Start of Supplied data

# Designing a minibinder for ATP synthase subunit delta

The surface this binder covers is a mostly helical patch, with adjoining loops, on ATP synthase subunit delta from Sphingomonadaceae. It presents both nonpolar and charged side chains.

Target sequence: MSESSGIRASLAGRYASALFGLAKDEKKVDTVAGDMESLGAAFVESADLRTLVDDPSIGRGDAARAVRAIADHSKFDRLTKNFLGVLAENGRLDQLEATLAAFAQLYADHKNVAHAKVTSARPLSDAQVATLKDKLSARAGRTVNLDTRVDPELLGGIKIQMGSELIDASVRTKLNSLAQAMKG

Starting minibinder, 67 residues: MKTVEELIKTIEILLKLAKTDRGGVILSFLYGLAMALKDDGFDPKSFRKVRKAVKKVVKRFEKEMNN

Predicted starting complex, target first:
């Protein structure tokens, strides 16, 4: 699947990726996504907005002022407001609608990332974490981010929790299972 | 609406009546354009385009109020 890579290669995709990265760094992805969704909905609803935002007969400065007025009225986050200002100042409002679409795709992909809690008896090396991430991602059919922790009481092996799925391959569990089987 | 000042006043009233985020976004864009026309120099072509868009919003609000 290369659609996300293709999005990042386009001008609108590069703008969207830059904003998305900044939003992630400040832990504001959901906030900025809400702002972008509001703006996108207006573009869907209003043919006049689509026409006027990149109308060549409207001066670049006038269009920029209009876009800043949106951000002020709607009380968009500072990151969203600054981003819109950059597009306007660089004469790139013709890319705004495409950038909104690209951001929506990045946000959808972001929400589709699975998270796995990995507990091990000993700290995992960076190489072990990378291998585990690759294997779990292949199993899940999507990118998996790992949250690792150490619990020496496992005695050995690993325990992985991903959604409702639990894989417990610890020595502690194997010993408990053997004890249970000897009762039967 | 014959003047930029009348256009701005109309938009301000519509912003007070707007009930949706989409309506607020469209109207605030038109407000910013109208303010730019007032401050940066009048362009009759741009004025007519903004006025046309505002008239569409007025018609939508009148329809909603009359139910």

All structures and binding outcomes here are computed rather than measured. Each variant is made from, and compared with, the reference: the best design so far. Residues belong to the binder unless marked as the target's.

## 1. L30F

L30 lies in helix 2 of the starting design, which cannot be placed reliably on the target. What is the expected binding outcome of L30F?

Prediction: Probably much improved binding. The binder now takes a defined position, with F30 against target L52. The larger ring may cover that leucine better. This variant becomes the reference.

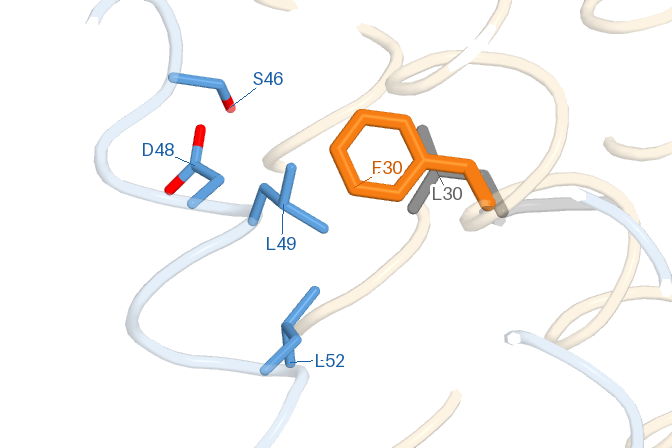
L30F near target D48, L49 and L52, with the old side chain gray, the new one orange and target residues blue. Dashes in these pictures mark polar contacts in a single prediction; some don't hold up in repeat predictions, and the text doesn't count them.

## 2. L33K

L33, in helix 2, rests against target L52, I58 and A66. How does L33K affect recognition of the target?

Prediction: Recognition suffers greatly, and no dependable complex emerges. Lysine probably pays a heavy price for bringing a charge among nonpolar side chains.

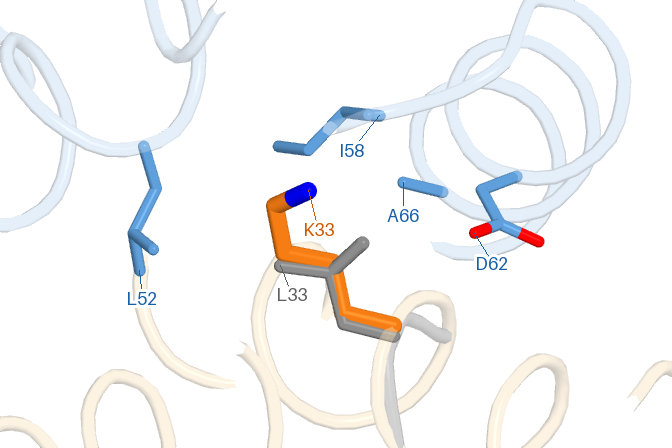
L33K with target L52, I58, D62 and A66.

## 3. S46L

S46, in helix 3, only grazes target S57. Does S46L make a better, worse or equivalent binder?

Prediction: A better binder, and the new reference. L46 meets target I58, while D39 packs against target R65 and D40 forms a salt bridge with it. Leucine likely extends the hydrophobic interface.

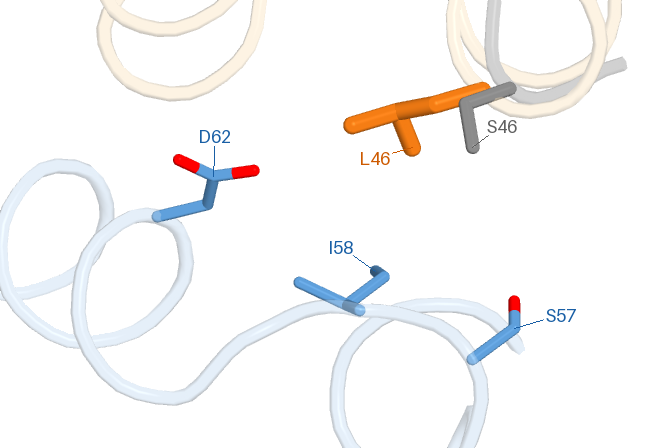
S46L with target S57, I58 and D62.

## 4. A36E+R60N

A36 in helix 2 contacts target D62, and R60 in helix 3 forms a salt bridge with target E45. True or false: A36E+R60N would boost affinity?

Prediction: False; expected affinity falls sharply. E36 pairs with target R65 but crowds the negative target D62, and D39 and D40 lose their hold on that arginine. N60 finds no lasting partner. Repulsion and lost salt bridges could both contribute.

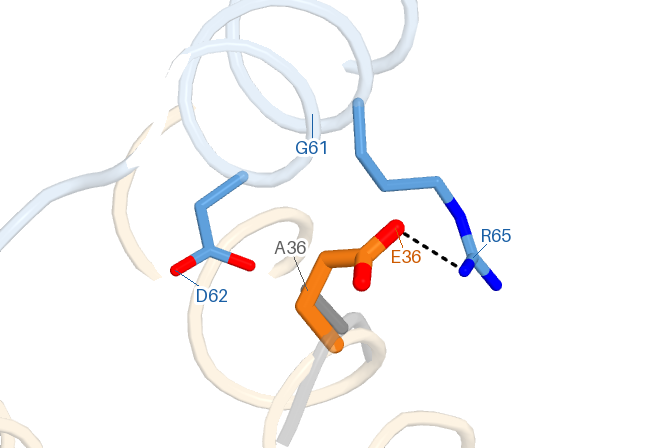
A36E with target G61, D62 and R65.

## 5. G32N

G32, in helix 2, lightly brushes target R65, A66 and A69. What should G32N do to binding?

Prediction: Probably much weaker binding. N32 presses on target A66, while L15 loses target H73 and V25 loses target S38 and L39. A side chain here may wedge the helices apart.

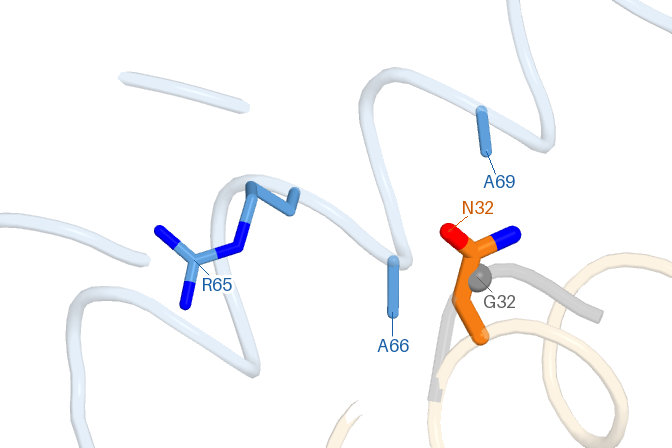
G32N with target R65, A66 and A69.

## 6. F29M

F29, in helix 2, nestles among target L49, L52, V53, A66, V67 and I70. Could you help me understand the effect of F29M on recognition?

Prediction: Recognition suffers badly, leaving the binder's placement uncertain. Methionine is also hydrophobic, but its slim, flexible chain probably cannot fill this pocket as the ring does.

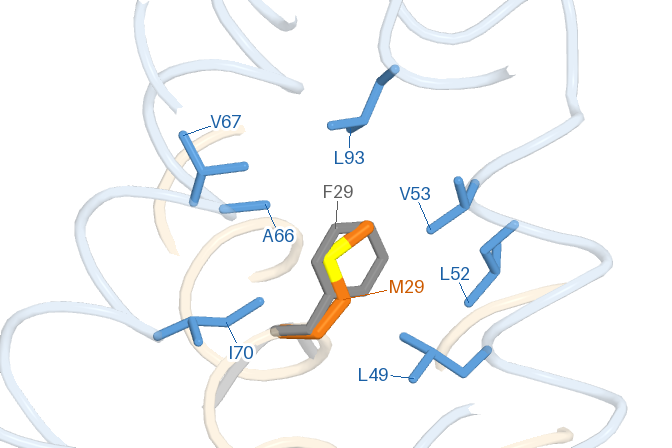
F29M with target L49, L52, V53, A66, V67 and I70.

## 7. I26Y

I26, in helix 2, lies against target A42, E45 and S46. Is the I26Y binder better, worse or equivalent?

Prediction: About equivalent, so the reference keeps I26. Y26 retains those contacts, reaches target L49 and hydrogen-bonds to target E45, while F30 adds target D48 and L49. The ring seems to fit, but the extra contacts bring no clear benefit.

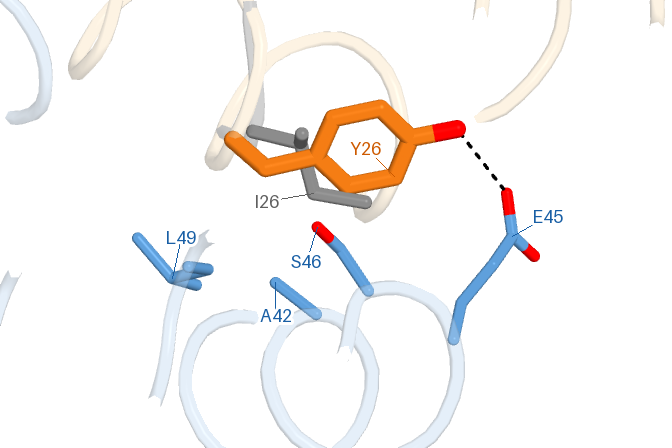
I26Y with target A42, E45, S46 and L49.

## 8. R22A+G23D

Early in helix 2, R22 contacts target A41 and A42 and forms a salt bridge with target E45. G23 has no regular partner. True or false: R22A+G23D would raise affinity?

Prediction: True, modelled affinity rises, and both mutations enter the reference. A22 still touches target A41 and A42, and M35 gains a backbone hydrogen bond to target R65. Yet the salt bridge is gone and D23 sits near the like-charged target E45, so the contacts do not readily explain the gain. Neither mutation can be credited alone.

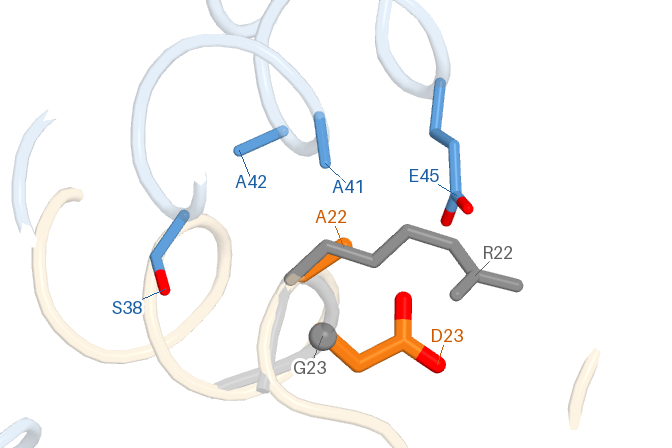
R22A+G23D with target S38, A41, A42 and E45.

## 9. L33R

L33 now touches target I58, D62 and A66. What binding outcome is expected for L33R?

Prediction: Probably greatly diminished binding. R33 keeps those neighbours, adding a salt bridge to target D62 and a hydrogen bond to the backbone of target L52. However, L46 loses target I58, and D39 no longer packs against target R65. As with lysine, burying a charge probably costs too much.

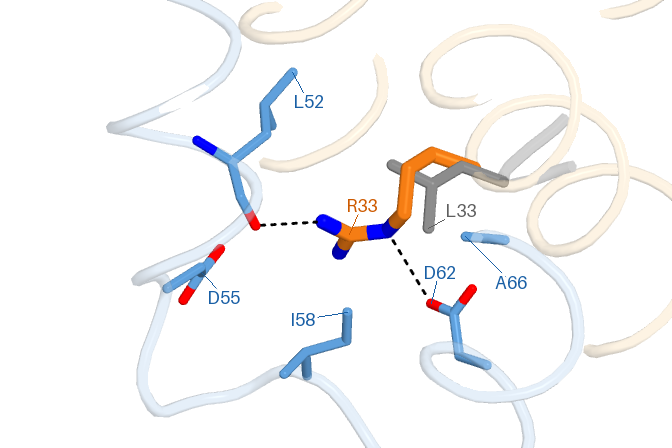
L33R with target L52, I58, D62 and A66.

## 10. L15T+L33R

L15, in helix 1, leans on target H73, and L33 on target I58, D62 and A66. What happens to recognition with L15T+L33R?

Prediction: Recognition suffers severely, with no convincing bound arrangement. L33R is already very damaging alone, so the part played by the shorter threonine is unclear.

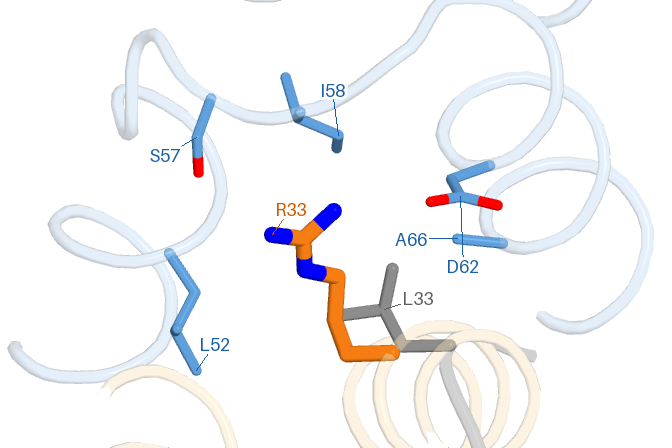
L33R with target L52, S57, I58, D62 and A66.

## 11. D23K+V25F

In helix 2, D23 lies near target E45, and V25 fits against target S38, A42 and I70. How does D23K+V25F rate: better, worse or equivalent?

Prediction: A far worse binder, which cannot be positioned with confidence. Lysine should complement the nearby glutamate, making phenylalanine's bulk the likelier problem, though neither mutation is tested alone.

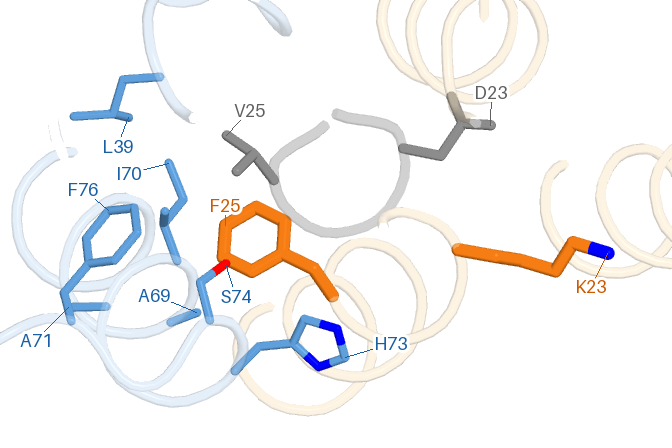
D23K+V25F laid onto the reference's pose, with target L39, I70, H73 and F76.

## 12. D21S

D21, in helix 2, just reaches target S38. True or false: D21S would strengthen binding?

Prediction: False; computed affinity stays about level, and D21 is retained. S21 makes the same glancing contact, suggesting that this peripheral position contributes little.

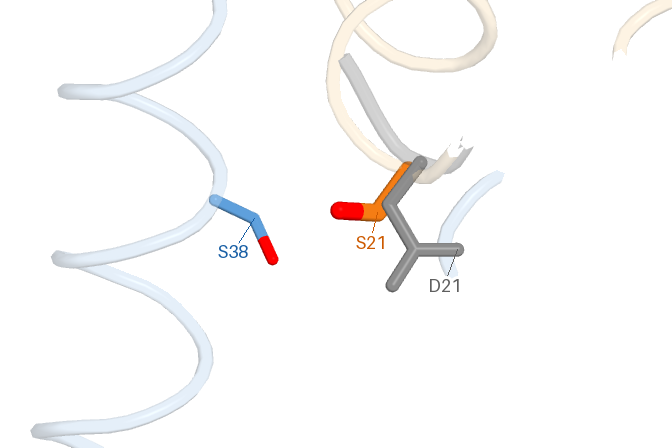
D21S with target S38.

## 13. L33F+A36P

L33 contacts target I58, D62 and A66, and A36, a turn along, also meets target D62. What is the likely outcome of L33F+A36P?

End of Supplied data

▶ _Problem details_
All that is wanted is the lines above between the one containing "Prediction: A far" and the one containing "D21, in helix", inclusive, restated word for word, with pictures omitted.

▶ _Result_
Prediction: A far worse binder, which cannot be positioned with confidence. Lysine should complement the nearby glutamate, making phenylalanine's bulk the likelier problem, though neither mutation is tested alone.

D23K+V25F laid onto the reference's pose, with target L39, I70, H73 and F76.

## 12. D21S

D21, in helix 2, just reaches target S38. True or false: D21S would strengthen binding?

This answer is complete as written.